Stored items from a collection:
::::

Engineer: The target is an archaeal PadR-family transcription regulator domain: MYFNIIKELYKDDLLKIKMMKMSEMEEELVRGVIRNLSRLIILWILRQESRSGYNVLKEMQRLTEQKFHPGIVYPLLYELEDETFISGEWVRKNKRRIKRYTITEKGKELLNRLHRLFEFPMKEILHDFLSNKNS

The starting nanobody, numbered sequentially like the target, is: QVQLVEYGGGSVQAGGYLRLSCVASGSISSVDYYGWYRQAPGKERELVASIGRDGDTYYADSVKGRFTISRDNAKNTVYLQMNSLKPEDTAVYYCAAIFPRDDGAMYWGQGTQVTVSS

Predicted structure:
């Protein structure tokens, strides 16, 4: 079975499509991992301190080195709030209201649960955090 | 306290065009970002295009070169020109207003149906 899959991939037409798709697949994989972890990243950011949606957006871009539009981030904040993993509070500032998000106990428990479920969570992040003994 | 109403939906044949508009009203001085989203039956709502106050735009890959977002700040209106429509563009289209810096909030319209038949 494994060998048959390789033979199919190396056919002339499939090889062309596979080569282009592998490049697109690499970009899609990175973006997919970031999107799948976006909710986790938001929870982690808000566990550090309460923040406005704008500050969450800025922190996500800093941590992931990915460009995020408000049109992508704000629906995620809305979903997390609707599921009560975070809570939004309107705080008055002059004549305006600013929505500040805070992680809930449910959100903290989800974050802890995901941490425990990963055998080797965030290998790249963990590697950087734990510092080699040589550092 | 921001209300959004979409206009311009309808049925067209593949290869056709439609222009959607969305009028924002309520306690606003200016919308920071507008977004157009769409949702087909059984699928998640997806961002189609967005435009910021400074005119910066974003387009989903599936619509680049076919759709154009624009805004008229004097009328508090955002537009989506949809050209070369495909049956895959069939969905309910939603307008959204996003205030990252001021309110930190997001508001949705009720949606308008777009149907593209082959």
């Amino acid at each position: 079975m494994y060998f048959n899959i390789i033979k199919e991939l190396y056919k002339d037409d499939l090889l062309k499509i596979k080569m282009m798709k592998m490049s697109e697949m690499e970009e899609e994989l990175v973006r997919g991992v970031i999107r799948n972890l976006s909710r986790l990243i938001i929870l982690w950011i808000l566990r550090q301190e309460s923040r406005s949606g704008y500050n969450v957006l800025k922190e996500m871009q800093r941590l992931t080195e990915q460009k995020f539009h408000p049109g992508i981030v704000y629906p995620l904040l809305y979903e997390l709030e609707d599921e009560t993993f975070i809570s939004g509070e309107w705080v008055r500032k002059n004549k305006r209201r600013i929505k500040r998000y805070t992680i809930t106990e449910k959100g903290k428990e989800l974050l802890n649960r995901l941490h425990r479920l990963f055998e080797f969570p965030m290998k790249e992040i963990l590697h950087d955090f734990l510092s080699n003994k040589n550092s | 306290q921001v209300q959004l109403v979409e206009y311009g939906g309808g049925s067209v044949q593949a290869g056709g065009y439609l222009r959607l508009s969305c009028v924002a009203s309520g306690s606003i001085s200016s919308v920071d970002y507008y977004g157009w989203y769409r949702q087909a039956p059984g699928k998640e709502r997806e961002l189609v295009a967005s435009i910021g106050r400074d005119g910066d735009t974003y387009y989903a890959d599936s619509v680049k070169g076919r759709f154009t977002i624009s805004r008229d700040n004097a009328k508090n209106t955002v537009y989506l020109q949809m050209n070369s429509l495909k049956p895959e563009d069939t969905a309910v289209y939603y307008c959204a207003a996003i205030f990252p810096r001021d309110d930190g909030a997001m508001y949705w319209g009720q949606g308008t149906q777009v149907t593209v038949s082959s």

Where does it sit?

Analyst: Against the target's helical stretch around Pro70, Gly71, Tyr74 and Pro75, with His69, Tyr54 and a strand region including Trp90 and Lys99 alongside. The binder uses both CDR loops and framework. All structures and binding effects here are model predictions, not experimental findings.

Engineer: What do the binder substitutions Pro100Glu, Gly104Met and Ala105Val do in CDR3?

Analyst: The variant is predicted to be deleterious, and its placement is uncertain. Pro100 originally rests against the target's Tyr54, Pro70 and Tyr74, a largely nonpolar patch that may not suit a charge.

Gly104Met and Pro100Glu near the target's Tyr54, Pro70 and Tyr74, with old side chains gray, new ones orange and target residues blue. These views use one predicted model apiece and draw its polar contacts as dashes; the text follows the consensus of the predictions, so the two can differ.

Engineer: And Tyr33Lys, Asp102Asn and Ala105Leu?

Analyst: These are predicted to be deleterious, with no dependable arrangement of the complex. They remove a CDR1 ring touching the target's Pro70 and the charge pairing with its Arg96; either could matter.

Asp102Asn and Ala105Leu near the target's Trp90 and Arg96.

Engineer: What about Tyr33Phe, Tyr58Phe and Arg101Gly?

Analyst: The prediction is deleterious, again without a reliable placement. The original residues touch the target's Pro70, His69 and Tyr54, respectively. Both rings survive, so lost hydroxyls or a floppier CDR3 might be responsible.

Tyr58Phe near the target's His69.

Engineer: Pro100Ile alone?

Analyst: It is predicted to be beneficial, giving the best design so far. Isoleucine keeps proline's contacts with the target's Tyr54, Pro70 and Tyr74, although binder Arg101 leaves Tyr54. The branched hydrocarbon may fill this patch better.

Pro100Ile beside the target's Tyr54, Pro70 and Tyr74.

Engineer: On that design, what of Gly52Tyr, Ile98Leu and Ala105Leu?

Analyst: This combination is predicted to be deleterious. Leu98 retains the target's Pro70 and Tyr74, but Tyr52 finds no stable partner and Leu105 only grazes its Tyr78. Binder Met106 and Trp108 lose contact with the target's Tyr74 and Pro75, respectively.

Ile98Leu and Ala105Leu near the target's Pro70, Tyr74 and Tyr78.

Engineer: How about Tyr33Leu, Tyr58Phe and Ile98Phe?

::::

What is required: A line counts if it includes the string "design". State how many such lines the entries have, with no other text.

Output of the task: 2